As the Defense and Veterans Affairs Departments celebrate the initial launch of the electronic health record in four medical facilities, Congress is keeping a close eye on the continued development of the $4.3 billion program.
Senate Armed Services Committee Chairman John McCain (R-Ariz.) is watching the DoD and VA joint venture, especially when it comes to IT challenges. McCain asked the two departments to update him on best practices and lessons learned by VA that will avoid upgrade challenges.
“VA is working with DoD to assess existing business process and determine what changes may be necessary throughout the contract life cycle,” a letter to McCain late last month from VA Secretary David Shulkin and Deputy Defense Secretary Patrick Shanahan stated. “DoD is making available senior acquisition, testing and project management experts who were instrumental in DoD’s own transformation to assist VA with initial contract implementation.”
The letter goes on to say those resources will allow VA to adopt DoD’s best practices and lessons learned through the requirements and acquisitions phase.
VA established a dedicated program office for EHR, which will be staffed with subject matter experts in contracting, health IT and business innovation, the letter stated.
VA and DoD also assured Congress the project is on track with its timeline. VA is currently standing up its initial program efforts and is developing an acquisition and implementation timeline. The letter stated VA is currently in the midst of “focused negotiations” with Cerner to finalize a contract. Genesis is based on Cerner’s software.
Meanwhile, DoD began deploying MHS Genesis to patient care sites earlier this year, with full deployment scheduled for 2018 and completion in 2022.
At the first four “go-live” sites, Genesis has now supplanted three different aging health IT systems.
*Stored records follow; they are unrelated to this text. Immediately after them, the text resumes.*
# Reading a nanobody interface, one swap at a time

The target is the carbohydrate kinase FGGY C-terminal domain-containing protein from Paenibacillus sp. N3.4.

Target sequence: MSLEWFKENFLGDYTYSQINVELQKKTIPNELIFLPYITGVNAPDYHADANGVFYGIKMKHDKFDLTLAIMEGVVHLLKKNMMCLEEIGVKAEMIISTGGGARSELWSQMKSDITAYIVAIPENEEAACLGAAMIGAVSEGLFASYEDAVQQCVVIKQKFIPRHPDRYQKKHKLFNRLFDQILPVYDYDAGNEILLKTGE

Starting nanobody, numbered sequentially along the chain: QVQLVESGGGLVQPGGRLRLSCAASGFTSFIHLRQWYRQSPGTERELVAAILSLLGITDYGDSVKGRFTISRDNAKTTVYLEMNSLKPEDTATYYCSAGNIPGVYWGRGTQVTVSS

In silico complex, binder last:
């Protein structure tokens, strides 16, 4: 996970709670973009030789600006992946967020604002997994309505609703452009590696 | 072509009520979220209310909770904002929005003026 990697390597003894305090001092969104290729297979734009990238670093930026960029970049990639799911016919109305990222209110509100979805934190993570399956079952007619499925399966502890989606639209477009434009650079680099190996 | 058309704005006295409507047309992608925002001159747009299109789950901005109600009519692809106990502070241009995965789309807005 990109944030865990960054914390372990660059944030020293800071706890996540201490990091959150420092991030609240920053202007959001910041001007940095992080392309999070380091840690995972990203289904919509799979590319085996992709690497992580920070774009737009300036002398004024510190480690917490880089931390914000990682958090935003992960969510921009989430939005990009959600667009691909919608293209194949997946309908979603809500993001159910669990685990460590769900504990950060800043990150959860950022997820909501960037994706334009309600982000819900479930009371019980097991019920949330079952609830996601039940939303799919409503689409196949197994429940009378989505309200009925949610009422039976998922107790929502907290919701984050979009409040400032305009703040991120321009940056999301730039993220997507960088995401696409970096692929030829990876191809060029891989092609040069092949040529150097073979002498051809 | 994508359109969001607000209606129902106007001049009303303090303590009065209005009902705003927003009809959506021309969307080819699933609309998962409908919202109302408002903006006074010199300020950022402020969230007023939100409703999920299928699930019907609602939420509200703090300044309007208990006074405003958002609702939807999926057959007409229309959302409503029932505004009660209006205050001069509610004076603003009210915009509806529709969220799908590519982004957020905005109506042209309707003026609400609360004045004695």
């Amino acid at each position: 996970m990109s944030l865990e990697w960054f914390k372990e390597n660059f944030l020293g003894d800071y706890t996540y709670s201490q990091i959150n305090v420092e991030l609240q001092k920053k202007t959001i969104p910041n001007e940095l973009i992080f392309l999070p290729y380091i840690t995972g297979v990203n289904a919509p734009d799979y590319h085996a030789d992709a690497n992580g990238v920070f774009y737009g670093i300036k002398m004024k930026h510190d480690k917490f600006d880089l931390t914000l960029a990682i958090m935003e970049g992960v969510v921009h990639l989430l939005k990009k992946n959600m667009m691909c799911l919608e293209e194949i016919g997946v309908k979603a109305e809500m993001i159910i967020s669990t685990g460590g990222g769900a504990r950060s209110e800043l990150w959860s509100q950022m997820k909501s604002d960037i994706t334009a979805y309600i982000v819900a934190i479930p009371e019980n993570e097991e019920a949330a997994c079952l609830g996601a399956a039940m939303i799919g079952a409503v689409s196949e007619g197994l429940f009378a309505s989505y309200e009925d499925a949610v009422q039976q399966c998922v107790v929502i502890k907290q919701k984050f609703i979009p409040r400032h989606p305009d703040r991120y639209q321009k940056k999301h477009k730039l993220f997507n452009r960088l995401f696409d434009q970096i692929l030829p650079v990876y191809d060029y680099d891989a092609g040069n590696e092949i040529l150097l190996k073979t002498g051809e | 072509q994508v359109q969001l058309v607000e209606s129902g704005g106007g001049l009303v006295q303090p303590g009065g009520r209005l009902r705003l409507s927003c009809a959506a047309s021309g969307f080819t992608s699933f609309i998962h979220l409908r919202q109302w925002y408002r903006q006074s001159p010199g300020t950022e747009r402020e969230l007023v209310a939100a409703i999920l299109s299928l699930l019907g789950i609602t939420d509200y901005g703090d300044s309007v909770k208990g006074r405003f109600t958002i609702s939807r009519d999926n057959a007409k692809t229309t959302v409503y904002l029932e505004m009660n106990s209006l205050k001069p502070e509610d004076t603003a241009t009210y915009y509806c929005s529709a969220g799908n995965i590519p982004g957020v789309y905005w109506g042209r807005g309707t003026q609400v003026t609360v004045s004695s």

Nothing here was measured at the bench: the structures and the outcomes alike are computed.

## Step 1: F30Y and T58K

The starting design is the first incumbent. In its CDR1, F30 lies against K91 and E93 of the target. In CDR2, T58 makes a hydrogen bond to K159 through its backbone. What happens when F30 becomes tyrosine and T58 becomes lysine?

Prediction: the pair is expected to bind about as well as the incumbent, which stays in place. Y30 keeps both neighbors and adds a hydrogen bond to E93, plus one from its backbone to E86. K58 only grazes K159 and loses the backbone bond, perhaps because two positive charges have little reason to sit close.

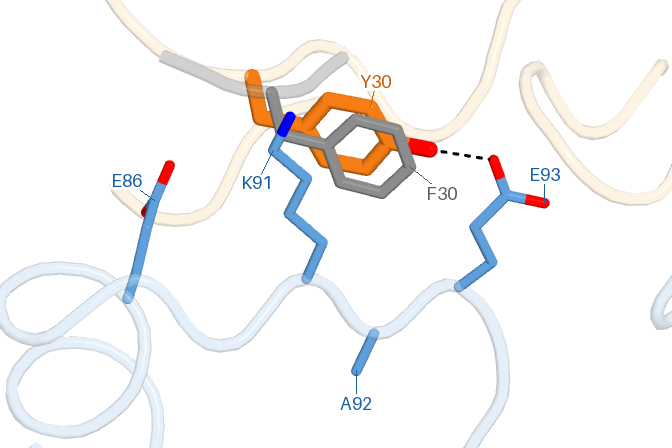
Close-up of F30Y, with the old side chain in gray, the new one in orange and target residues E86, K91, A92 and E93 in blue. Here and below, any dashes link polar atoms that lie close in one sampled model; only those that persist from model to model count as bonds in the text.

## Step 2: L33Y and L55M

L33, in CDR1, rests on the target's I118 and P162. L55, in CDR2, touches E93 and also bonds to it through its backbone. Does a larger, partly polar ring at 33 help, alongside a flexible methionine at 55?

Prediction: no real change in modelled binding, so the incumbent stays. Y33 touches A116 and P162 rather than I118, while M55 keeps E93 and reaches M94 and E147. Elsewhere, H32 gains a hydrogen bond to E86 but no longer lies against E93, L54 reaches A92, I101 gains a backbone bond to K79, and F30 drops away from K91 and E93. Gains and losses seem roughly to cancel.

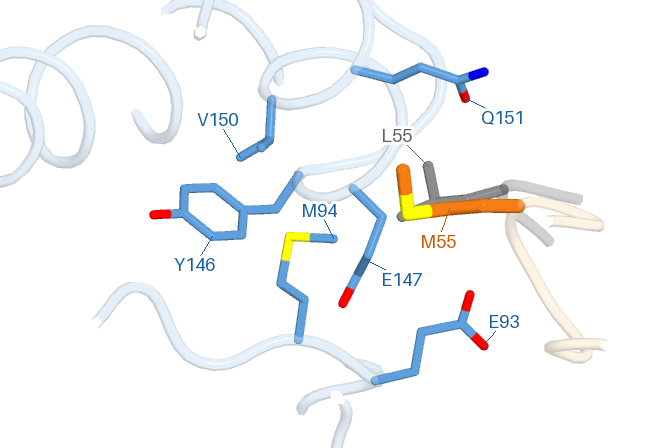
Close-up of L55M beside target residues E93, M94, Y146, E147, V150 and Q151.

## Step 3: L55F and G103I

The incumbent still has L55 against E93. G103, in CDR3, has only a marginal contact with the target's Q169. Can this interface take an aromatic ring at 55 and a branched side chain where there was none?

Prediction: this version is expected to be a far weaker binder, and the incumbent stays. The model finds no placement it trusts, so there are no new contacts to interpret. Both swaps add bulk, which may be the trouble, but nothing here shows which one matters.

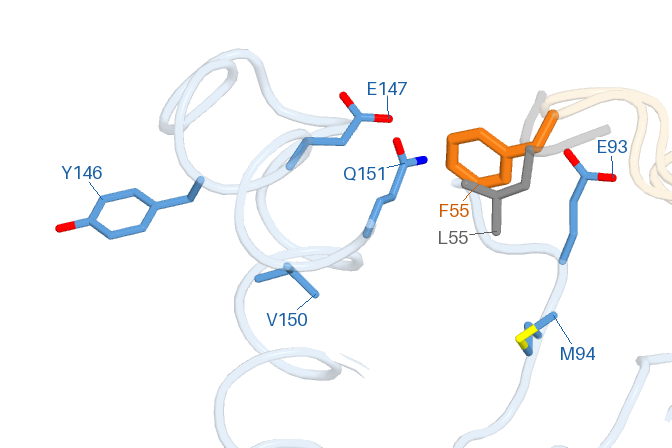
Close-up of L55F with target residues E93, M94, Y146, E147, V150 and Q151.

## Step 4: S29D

By the time it’s deployed worldwide, officials say it will have made DoD patient care “seamless” in that it will be interoperable with both private-sector medical providers and VA, and will give clinicians real-time access to the entirety of a patient’s medical history, plus decision-support tools that are far beyond the grasp of the current systems, some of which date to the 1980s.
“We are in the midst of a transformation in health care,” said Vice Adm. Forrest Faison, the Navy’s surgeon general. “Today, because of the miraculous inventions that have surrounded us over the past 20 or 30 years, the volume of medical knowledge in the world is doubling every two years. We are rapidly approaching the point where we can’t make good on the promise of delivering the best health care our nation can offer without driving these clinical practice guidelines to the point of care, and that’s what Genesis is allowing us to do.”
While DoD is excited about its launch, Congress wants to make sure there is proper oversight of the commercial off-the-shelf system, fearing it may fall prey to excessive customization that forces VA and DoD to have completely different record systems as time goes on.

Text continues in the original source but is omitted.